Exercise goal =
Write out the entries below exactly, but only from the line containing "2. With A108->V" through the line containing "A108->V with target F32 and Q39.", and without the pictures.

Dataset items
★ ★ ★

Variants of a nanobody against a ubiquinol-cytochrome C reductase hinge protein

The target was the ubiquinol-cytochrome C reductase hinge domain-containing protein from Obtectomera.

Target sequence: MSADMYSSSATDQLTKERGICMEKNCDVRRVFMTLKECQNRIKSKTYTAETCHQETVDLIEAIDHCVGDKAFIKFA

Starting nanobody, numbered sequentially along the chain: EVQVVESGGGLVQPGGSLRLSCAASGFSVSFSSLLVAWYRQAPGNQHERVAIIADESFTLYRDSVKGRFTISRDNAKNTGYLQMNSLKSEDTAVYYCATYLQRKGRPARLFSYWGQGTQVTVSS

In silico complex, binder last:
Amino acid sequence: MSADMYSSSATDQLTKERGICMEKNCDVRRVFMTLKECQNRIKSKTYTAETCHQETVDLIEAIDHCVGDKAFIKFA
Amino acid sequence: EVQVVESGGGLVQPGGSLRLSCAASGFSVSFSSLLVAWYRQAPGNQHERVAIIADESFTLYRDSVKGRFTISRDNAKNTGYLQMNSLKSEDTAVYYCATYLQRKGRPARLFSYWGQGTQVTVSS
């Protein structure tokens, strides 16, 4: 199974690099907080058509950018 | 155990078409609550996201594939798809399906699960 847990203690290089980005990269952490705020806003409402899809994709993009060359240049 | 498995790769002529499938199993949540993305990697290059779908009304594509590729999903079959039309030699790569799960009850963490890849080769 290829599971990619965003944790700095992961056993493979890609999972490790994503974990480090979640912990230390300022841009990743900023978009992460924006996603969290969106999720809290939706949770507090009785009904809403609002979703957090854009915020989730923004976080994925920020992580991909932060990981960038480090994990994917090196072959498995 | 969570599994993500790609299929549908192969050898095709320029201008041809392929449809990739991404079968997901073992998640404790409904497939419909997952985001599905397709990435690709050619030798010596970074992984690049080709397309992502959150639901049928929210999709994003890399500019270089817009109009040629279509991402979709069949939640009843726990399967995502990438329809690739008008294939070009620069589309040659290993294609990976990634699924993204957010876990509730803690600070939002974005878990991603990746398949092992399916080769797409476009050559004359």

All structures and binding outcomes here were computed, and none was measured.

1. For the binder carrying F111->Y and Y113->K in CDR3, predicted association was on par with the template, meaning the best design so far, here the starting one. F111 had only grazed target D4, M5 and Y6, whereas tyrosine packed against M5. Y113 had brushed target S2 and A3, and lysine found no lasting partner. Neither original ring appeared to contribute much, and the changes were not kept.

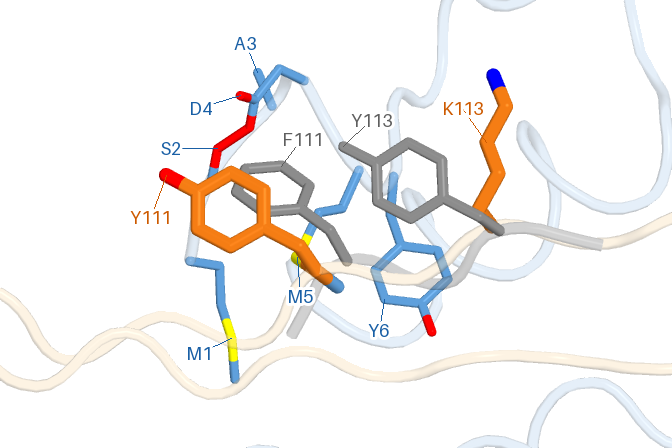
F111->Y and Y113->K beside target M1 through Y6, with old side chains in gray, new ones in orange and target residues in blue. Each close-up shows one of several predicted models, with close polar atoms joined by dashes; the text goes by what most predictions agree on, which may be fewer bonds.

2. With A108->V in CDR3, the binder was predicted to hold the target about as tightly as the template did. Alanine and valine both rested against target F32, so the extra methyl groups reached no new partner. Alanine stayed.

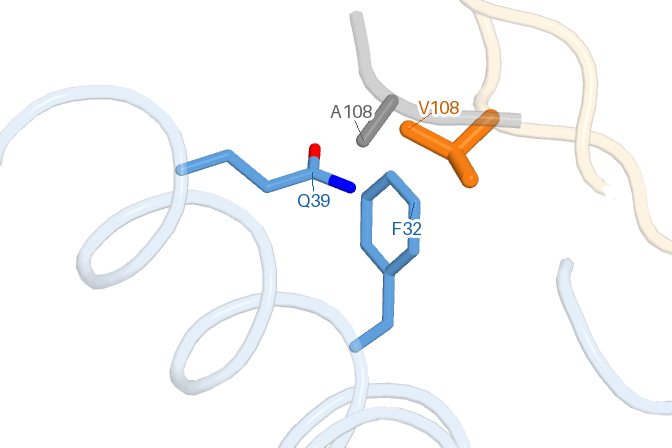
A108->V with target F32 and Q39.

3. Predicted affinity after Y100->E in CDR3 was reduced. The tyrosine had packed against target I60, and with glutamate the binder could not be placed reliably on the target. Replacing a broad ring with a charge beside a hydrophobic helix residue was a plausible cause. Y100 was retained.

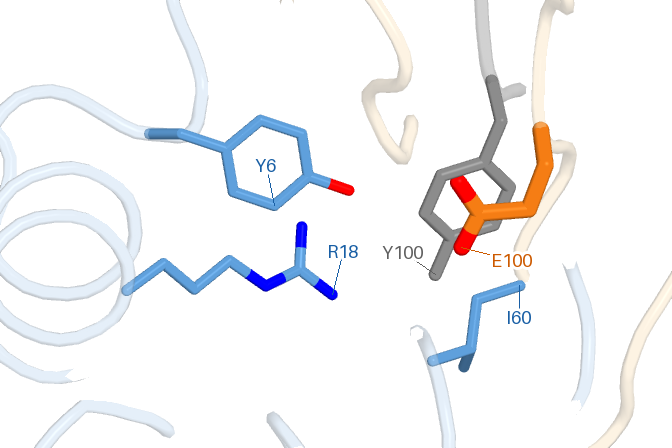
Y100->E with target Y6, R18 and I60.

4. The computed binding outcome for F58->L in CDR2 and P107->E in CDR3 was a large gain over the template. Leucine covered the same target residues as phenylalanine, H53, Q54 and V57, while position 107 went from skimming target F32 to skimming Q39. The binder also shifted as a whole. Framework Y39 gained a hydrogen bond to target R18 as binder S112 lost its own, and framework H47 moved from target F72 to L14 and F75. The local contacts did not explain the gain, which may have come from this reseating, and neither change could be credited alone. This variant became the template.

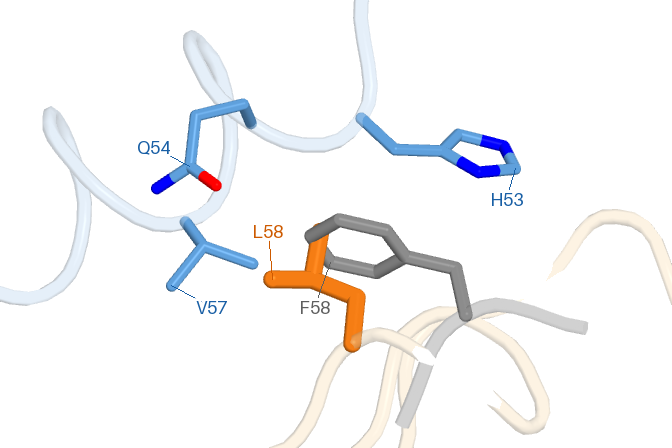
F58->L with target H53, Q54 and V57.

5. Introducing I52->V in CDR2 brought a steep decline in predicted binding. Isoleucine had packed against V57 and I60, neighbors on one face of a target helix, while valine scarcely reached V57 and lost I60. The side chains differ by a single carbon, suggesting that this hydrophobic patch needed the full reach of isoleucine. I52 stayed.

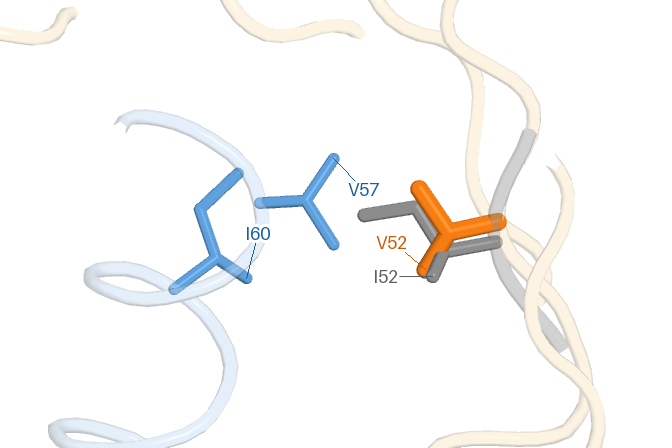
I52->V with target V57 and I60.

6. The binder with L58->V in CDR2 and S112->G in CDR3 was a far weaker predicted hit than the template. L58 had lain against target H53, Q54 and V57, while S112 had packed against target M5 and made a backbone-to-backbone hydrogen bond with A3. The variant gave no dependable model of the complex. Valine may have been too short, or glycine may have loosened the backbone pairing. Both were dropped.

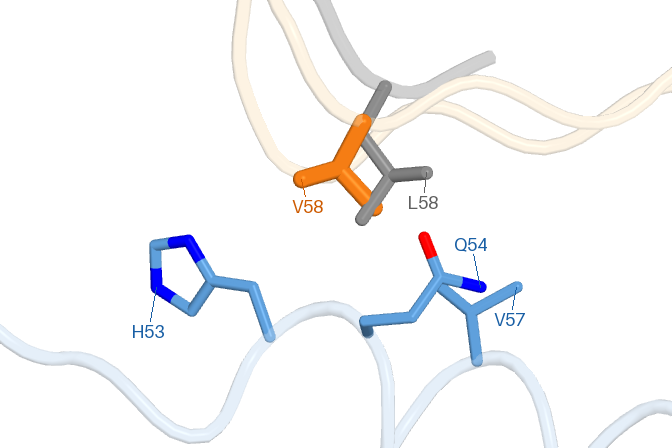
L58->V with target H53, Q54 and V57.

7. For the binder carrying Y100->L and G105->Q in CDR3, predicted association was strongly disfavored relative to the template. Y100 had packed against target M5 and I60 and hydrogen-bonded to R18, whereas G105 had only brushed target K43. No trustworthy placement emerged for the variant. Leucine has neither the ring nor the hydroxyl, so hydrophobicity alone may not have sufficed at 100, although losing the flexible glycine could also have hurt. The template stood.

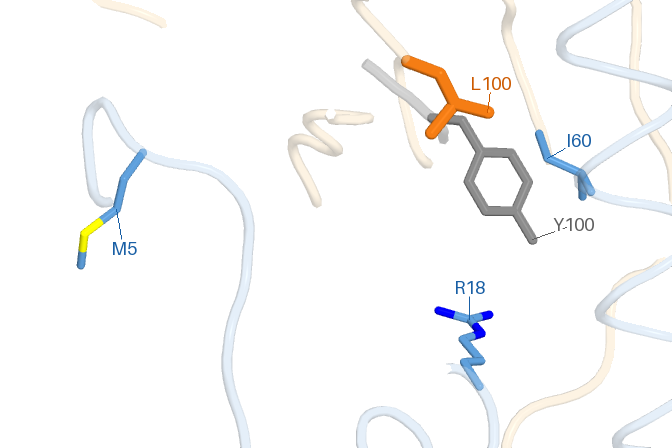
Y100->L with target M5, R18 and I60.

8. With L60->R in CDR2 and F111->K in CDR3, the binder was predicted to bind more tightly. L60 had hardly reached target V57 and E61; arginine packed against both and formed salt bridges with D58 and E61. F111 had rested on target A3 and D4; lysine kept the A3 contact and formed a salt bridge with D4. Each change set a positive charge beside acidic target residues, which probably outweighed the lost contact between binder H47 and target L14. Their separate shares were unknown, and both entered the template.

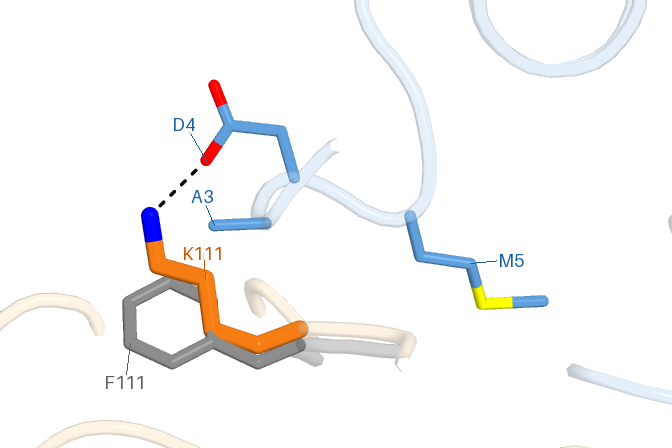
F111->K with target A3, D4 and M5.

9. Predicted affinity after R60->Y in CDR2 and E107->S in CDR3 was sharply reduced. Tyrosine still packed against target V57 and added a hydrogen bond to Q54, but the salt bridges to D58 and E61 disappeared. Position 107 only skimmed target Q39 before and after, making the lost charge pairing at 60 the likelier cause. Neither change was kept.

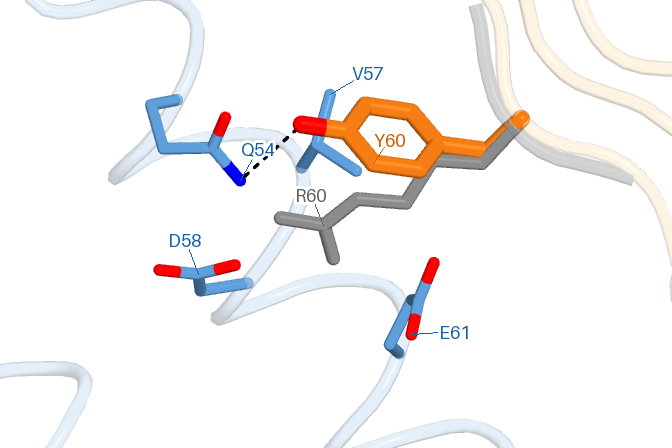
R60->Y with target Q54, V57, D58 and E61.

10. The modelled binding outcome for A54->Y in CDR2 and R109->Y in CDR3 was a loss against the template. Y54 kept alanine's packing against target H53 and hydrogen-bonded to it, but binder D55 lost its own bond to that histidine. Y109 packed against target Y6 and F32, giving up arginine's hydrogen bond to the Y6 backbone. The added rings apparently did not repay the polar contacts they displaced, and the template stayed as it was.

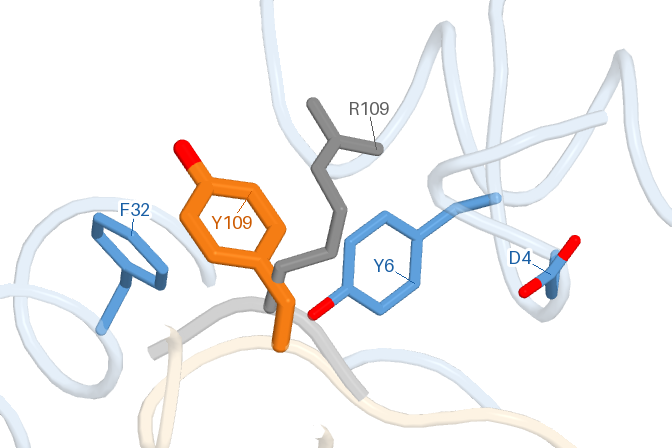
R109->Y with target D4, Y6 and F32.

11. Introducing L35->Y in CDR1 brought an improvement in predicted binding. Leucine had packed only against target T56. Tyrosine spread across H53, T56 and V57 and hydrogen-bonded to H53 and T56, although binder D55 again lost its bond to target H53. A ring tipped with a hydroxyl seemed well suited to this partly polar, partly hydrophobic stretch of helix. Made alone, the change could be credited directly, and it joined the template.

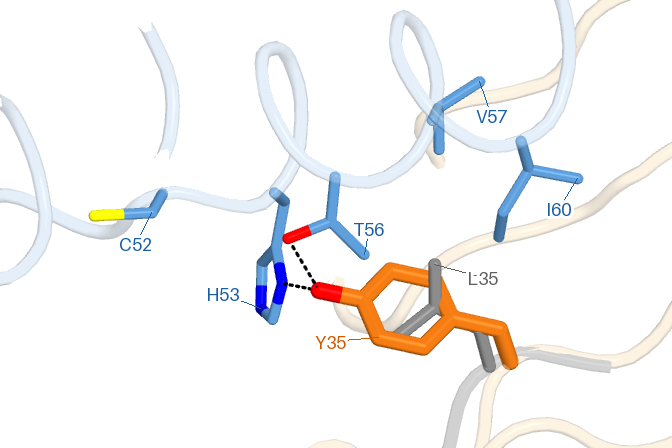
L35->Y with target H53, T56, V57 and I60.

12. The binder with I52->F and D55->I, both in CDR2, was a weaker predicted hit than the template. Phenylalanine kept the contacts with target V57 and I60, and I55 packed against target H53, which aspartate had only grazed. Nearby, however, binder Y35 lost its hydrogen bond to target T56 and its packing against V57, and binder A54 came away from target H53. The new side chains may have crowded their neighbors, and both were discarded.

★ ★ ★

Written response =
2. With A108->V in CDR3, the binder was predicted to hold the target about as tightly as the template did. Alanine and valine both rested against target F32, so the extra methyl groups reached no new partner. Alanine stayed.

A108->V with target F32 and Q39.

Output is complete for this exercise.